Before the Canvas: What I Carried Before I Created
Before I ever picked up a paintbrush, I picked up a book. Literature was my first entry point into creativity. I was a voracious reader, and I still am. I have always been a morning person, and even now I do most of my reading early in the day, when things are quiet and my mind is clear.
I read everything I could get my hands on. Dr. Na’im Akbar’s Breaking the Chains of Psychological Slavery, Will Durant’s The Story of Civilization, the sociological work of W.E.B. Du Bois, and the writings of Dr. John Henrik Clarke, especially his narratives on African leaders and history. I moved through European, African, Black American, and Asian history. Textbooks, essays, poetry, anything that gave insight into how people lived, organized themselves, and created meaning over time.
What drew me in was not just the information, but the patterns. I was interested in how cultures form, how people evolve, and how civilizations are built and sustained. I did not realize it then, but I was developing a way of thinking and a way of seeing relationships between history, identity, and human behavior.
Over time, all of that input started to build up. Ideas, images, fragments of stories, symbols from different cultures, and ways of understanding the world accumulated in me. It sat there like pressure, slowly building. I did not have a way to release it yet, but I could feel it.
Then one morning, something shifted.
It was a Saturday. I woke up early, like I usually do, but this time there was a different kind of feeling. It was not a thought. It was more like an urge, something internal that needed to move. I felt like I could paint. Not that I had learned how, but that I needed to try.
I went to Hobby Lobby that morning and bought paint, both oil and acrylic. I did not know the difference. I picked up a pack of tear-off canvases and went home. I did not plan anything out. I just started.
Those early paintings were based on everything I had been absorbing. African masks, Celtic forms, symbols from different cultures, images I had seen, and ideas I had read. I painted whatever came to mind. There was no system, no structure, and no concern for quality. I was exploring.
Looking back, those were not my strongest works, but they were necessary. I wish I still had them. They carried the energy of discovery, the moment when something internal finally found a form.
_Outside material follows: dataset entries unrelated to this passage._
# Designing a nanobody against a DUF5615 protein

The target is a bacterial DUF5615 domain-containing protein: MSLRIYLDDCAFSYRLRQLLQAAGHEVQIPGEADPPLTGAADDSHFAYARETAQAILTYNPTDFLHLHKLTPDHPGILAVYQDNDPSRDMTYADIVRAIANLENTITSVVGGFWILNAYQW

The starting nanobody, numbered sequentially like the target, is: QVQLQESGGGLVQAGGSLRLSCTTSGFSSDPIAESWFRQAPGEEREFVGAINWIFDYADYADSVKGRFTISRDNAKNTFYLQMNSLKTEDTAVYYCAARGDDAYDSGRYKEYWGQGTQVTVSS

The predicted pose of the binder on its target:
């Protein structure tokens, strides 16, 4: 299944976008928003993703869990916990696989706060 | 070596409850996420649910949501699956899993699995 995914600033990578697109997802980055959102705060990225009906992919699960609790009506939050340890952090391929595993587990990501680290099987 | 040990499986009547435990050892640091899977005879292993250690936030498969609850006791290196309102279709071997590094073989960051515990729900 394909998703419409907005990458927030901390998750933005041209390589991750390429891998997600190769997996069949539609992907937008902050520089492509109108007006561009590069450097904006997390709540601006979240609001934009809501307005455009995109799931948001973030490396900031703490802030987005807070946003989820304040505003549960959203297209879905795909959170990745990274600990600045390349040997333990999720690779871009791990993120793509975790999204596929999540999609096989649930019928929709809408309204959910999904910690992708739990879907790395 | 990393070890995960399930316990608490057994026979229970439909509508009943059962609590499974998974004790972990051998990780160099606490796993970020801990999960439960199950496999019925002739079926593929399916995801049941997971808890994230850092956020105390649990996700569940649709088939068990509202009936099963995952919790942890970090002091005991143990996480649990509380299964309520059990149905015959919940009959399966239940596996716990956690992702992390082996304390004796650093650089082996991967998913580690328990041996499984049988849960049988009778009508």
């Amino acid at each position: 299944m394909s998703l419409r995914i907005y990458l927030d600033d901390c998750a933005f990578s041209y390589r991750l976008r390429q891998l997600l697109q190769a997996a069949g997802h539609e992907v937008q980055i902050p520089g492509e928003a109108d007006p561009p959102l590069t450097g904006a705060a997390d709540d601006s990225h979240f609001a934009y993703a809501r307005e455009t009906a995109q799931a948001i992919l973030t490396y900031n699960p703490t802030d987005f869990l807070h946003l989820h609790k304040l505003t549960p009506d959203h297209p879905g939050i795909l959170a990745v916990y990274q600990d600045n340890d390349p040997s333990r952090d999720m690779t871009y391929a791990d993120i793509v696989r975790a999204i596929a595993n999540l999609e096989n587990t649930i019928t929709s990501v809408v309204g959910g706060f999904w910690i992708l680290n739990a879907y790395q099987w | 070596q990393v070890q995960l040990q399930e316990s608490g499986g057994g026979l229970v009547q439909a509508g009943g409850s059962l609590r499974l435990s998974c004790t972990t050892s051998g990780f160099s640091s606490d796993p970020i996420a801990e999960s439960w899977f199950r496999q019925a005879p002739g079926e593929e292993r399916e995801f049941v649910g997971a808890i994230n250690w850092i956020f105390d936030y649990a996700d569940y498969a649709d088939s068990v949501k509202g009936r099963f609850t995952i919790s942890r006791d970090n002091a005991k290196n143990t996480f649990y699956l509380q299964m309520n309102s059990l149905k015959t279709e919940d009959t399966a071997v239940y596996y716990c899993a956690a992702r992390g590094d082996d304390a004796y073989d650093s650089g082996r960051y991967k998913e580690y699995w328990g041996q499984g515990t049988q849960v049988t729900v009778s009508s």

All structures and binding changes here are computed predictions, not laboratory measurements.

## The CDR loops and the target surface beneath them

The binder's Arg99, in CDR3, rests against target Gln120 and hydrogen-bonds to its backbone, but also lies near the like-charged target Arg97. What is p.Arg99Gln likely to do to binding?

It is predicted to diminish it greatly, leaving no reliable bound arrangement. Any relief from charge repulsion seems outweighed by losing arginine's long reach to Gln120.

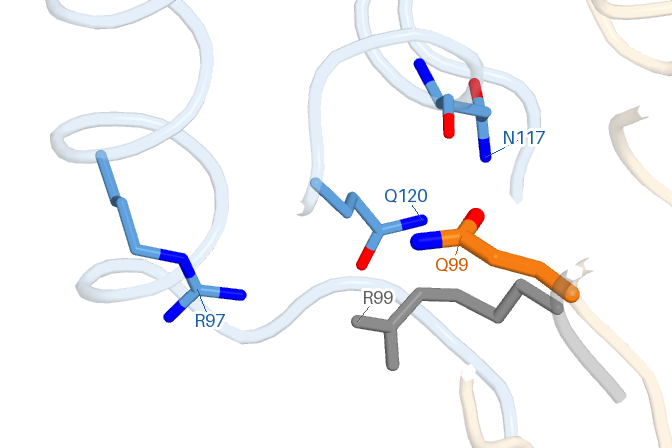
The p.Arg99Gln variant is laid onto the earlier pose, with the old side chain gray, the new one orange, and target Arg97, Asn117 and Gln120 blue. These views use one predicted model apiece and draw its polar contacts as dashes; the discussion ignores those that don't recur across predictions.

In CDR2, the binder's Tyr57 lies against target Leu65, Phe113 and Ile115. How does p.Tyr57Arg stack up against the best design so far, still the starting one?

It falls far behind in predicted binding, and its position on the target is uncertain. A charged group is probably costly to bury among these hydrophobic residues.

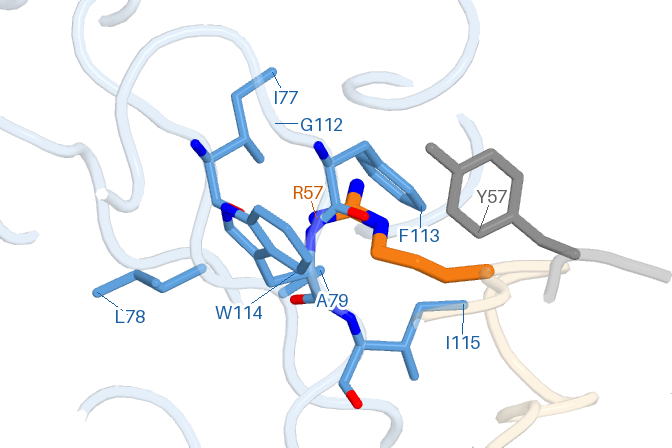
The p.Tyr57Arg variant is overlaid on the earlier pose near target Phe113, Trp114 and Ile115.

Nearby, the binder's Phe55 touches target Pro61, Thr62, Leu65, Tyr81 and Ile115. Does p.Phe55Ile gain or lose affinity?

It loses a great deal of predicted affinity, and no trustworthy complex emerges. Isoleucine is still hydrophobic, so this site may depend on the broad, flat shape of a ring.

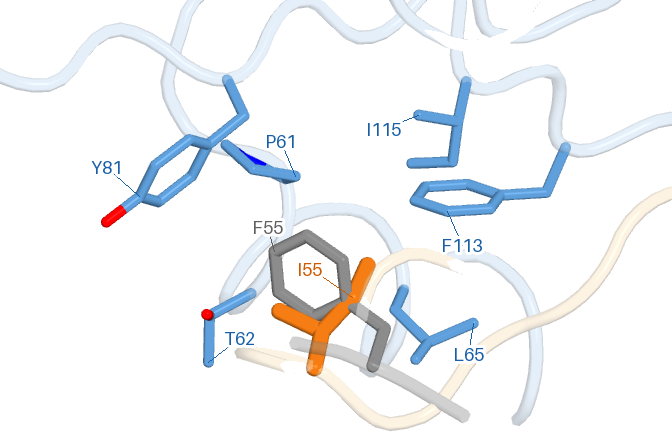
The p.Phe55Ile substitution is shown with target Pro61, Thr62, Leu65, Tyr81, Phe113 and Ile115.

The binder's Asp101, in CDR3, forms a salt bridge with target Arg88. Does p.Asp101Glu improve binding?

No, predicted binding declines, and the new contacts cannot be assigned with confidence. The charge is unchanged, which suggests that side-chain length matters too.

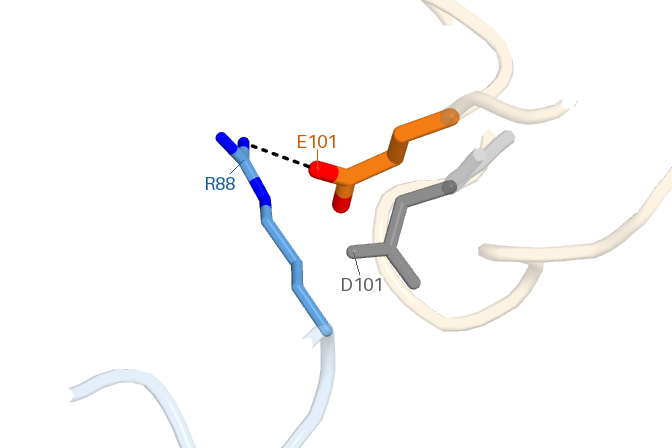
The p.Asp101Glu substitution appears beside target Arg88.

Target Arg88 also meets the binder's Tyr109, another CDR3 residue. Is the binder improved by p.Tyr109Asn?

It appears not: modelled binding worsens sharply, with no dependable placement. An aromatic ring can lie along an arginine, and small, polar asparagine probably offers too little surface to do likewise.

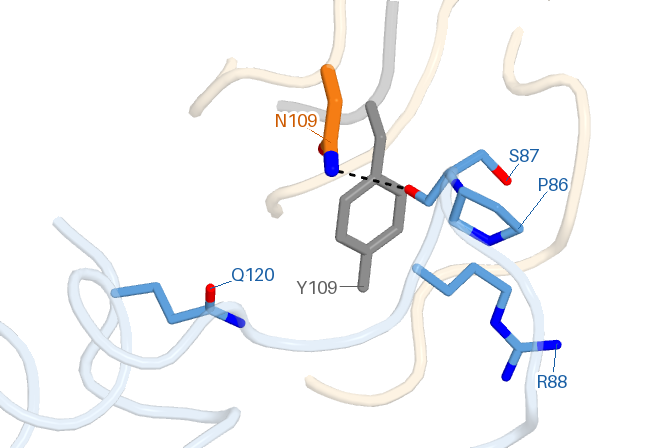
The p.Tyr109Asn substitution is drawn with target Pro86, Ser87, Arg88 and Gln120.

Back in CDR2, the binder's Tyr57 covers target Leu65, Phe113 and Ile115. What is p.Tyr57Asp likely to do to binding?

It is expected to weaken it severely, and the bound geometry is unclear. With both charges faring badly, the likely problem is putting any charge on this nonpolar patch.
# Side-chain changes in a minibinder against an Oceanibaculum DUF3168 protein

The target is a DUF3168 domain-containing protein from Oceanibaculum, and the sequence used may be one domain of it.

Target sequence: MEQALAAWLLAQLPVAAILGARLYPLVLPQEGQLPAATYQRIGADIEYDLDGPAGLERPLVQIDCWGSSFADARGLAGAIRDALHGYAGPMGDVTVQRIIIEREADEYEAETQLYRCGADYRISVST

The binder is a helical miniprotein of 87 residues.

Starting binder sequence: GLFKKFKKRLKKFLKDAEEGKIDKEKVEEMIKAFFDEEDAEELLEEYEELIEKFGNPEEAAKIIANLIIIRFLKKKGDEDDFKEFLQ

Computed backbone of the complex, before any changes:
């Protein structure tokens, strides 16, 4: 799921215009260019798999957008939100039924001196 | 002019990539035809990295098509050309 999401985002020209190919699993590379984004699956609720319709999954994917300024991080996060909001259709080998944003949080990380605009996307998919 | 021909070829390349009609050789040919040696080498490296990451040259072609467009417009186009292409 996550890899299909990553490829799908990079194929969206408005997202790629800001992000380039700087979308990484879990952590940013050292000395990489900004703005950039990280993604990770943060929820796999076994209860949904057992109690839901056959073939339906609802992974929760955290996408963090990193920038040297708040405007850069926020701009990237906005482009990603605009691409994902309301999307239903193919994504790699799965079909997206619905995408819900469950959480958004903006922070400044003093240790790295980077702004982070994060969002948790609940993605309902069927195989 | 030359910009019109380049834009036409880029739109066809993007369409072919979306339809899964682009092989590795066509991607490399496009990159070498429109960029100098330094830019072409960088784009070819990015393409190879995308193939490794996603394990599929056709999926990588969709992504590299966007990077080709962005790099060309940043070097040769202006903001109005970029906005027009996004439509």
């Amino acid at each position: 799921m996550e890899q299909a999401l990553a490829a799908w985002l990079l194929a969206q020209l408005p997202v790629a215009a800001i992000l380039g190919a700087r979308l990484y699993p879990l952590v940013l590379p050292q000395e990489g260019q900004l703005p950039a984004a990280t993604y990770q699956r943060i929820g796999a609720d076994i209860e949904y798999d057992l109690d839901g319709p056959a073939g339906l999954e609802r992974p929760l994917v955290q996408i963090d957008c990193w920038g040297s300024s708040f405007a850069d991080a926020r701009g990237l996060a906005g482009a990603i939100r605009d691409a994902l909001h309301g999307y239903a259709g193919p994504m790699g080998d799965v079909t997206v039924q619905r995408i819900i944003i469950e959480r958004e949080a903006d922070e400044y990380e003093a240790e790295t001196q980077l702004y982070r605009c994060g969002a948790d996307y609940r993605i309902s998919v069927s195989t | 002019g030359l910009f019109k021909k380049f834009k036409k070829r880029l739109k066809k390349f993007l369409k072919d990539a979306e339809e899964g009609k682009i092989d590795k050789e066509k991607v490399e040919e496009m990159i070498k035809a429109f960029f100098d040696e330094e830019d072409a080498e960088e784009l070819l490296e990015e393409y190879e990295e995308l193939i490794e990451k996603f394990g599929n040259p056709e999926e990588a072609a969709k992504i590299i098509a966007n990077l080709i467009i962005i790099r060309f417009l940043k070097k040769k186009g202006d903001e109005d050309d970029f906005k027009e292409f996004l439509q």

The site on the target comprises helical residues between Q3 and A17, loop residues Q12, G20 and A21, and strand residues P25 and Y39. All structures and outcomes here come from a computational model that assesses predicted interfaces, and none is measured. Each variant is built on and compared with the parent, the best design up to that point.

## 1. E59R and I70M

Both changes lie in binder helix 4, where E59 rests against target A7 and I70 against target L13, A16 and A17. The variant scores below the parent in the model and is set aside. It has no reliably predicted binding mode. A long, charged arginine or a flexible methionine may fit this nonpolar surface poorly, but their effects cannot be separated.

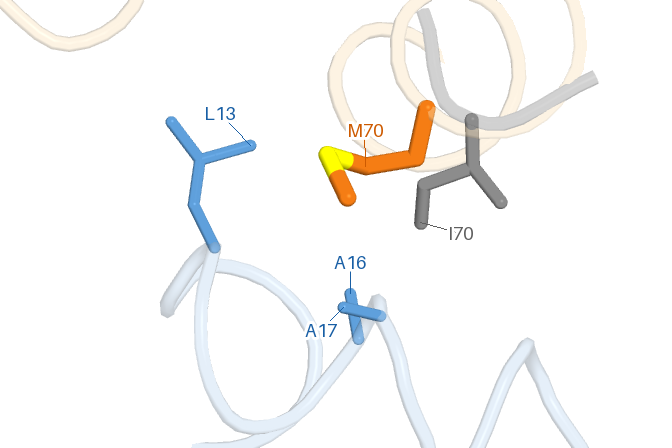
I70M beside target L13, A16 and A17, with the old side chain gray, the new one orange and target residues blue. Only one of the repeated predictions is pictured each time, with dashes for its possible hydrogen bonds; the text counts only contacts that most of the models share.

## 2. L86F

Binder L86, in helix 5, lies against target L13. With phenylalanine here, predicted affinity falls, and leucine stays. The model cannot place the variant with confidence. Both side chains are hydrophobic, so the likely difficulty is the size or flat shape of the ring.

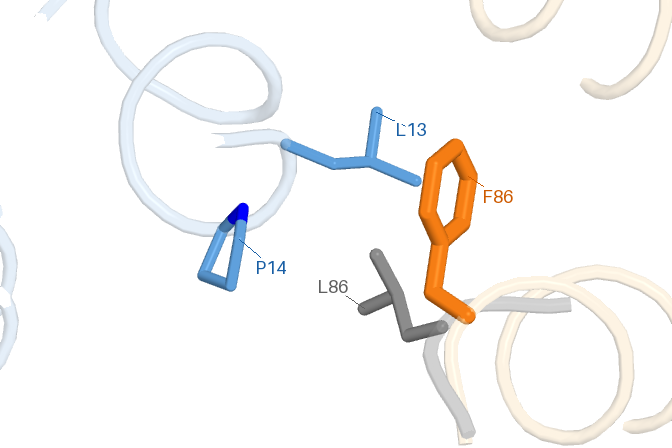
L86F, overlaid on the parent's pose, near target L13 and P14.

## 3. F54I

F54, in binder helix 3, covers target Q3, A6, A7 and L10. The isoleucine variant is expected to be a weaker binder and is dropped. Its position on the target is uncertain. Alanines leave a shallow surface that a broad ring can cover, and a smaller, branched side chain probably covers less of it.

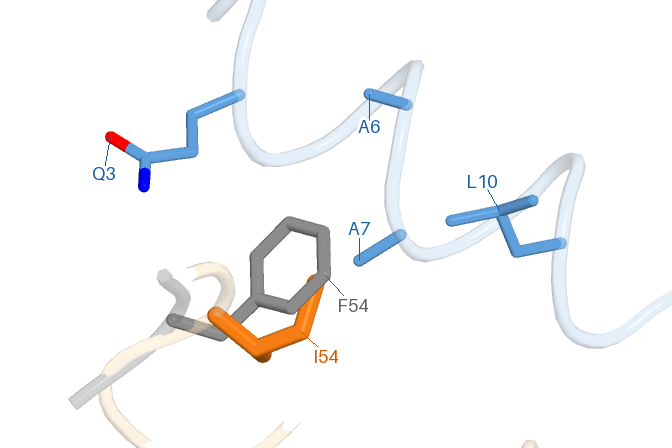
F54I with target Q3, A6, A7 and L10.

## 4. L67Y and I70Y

What started as exploration did not stay casual for long. It became serious, and then it became something deeper than that. I found myself returning to it again and again, building, experimenting, and pushing further. This was before YouTube and before easy access to tutorials or instruction. I did not have a guide or a teacher. I was somewhere around twenty-nine years old, and this was my first real encounter with painting in a way that touched something deeper in me.
From that point on, I did not stop.
I did not just paint. I explored creativity in different forms. Printmaking, drawing, and anything I saw other artists doing, I wanted to understand it. As I started meeting artists, I listened more than I spoke. I studied their work, studied historical work, and made my best attempts at master copies, even though that was never my strength. I kept working.
After long days, I would come home and go straight into that space. The same hunger I had as a kid, moving through museums when I was supposed to be in school, was still there. It just had a direction now.
Something important happened in that process. The act of creating became a release. All of that information, all of that observation, and all of those years of taking things in finally had somewhere to go. Painting became the outlet.
The images I make now did not begin with paint. They began with everything I had already taken in.
But more than that, it was a continuation of something I had already learned. I was still moving without permission. I was not waiting for someone to tell me what to make or how to make it. I made mistakes. I followed instinct. I worked through feeling, memory, and curiosity. That same independence that led me out of the classroom and into the city was now guiding me in the studio.
That was the beginning. Not just of painting, but of a way of working that I still carry with me now.
I’ve spent time moving through spaces that didn’t hold me.
This is what it looks like to move differently.